The "indigenous learning column" is a complete fairy tale-- a bizarre soothing dream Hawaiian educators tell themselves about their warm fuzziness when the real cultural story is all hard edges and sharp corners. Perfectly respectable sharp corners. Excellently sharp.
The Hawaiian educational culture, as it actually exists, not as it is imagined by gurgling professional development speakers, is characterized by huki i ka pepeiau, Pull the ear. Give lickins, give cracks, sit down, shut up, and respect your elders.
This is the actual culture of Hawaiian education. Not the fluffy Aloha Kekahi i Kekahi (love one another) stuff, but Pane you waha (shut your mouth).

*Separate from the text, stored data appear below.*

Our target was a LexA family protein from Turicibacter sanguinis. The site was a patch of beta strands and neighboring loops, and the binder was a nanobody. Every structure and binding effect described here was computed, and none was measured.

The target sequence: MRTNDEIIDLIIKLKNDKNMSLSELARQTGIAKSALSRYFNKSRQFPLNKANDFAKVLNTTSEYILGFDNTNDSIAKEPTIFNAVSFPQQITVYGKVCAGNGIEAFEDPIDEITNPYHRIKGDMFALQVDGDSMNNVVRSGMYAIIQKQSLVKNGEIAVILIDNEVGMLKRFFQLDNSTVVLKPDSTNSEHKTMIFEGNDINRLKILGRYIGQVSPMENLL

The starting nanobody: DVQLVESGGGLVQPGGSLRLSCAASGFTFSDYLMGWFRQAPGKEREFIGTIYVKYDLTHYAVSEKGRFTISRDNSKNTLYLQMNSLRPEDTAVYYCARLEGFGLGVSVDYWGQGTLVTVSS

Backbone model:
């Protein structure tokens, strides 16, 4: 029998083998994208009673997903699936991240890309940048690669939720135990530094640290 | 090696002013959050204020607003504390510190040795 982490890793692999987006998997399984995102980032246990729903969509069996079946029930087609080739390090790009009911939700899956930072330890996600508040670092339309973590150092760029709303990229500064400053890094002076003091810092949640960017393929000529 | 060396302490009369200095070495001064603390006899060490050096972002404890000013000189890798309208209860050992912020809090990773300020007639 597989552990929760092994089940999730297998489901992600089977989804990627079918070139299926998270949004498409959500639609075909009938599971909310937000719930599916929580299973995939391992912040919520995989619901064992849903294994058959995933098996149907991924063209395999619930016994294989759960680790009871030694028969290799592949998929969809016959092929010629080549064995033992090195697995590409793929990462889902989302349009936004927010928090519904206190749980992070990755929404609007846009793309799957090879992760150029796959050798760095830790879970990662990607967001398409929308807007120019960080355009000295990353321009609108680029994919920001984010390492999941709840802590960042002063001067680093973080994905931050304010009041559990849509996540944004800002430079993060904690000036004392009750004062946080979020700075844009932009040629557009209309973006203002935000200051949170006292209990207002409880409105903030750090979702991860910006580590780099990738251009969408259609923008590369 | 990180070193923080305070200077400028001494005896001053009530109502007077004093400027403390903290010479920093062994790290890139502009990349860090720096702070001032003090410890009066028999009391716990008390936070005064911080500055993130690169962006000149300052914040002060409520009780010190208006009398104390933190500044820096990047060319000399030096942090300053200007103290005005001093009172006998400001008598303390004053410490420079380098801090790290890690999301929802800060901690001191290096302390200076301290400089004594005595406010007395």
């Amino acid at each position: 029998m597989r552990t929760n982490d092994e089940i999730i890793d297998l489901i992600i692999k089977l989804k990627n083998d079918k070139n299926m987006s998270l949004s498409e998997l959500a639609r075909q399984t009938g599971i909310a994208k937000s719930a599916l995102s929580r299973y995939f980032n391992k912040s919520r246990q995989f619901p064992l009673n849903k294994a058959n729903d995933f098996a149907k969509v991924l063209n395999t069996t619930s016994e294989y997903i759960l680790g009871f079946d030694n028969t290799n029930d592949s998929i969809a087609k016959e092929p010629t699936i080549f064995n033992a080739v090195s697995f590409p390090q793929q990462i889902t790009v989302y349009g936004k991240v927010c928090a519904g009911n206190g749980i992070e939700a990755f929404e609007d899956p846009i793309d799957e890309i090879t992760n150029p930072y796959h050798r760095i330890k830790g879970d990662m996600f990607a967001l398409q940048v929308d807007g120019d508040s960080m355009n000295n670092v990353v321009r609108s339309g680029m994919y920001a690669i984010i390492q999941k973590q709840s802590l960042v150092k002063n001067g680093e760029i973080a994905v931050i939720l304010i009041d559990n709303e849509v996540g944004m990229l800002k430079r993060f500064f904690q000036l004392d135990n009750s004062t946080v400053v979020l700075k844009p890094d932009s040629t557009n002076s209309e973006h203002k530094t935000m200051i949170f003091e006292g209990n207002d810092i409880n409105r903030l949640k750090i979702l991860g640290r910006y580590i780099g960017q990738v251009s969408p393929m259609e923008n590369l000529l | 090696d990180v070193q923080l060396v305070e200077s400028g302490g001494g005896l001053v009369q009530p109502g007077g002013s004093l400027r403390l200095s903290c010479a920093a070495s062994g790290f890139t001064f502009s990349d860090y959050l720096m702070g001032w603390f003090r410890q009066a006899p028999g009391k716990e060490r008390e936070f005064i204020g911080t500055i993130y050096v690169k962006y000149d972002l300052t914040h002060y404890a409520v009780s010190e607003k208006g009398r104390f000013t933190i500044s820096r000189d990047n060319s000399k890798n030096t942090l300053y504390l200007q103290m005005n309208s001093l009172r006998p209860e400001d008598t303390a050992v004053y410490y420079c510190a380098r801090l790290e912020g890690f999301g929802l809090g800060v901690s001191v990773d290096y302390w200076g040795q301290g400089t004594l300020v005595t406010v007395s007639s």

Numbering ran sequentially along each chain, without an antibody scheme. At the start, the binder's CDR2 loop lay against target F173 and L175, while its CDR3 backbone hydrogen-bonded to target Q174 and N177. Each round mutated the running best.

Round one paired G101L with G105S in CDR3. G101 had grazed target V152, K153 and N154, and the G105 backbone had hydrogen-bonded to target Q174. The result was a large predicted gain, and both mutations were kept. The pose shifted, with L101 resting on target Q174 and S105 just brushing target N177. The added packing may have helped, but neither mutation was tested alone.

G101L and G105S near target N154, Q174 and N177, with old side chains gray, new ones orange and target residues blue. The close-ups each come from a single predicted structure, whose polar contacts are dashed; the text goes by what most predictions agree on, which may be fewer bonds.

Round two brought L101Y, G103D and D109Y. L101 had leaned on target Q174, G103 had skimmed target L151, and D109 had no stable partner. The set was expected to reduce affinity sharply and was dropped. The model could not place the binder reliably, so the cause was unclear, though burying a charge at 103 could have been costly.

My 5 year old's first day of kindergarten at this Hawaiian immersion school illustrates the actual cultural values of the school pretty clearly. When we got home, I asked her what she learned. Did she learn Ke'olu'olu (please) or Mahalo (thank you) or A Hui Hou (See you later)?

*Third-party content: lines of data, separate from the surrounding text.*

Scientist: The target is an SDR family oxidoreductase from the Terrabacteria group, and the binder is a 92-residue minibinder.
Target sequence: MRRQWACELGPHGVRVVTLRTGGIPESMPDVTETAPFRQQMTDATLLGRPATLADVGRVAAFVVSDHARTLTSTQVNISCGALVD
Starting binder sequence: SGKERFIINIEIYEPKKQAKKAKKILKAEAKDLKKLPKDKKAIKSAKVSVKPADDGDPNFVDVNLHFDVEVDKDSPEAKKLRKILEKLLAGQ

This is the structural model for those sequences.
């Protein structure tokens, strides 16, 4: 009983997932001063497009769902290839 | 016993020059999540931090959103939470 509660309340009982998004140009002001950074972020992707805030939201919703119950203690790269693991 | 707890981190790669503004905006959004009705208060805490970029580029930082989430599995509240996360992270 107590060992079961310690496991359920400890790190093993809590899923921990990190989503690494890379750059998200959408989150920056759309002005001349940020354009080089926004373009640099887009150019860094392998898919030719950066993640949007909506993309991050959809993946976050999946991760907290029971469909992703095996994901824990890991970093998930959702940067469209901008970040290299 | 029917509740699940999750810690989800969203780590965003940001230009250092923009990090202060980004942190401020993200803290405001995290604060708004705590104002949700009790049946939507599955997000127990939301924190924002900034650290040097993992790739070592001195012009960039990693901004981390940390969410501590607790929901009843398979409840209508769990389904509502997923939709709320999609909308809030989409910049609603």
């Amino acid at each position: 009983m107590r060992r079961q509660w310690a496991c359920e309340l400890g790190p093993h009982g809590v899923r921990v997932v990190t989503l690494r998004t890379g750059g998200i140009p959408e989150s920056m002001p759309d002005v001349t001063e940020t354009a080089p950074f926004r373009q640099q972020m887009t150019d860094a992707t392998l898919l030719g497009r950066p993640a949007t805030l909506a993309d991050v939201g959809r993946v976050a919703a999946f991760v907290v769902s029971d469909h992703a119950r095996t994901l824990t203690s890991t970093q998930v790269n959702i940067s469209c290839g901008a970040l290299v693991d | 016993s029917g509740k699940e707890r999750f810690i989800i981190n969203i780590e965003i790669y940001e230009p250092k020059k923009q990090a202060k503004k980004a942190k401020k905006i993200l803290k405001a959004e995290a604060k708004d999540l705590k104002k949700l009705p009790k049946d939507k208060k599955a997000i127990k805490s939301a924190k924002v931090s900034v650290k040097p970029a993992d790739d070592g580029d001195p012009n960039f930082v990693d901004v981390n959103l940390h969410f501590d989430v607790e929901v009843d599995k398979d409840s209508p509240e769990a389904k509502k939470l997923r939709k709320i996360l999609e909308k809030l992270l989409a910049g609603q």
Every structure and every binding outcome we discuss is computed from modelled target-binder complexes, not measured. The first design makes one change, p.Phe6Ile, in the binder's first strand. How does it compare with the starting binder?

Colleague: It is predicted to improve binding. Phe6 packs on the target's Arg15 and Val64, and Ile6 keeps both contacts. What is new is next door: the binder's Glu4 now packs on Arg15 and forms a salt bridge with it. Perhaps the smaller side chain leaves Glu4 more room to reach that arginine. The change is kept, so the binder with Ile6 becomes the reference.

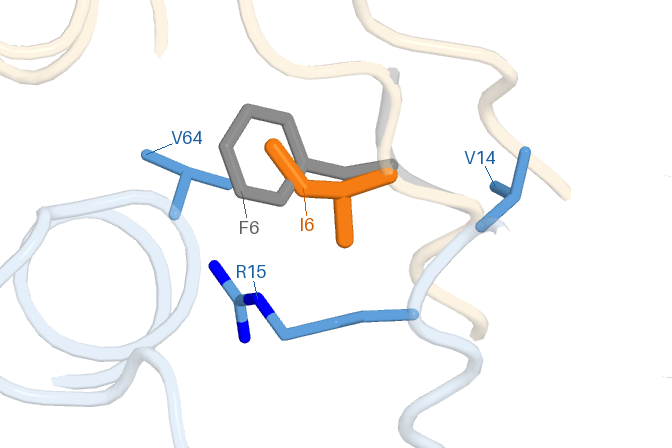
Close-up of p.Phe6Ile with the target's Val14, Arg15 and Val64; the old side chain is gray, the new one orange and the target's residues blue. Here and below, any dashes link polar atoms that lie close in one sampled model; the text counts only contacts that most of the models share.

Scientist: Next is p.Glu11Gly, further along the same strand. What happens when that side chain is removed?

Nope. The first day of kindergarten, she came home with two phrases completely mastered:
Noho i lalo, e hamau kou waha.
Sit down and shut up.
So what? The Hawaiian education system needs to examine the Hawaiian culture AS IT ACTUALLY IS, not what Aloha Airlines told us it was. Look at the way your Auntie gave you lickins, the way you tell your kid to "Mai Niele!" (stop asking questions), the way teachers of all sorts say "Nana ka make, ho'olohe ka pepeiao, pa'a ka waha" (open your eyes, open your ears, and shut your mouth.)
That's Hawaiian education.
It's not warm and fuzzy; it is what it is, and it works for itself. But educators who embrace Hawaiian culture need to be better at accepting what that culture actually is, and what it definitely is NOT.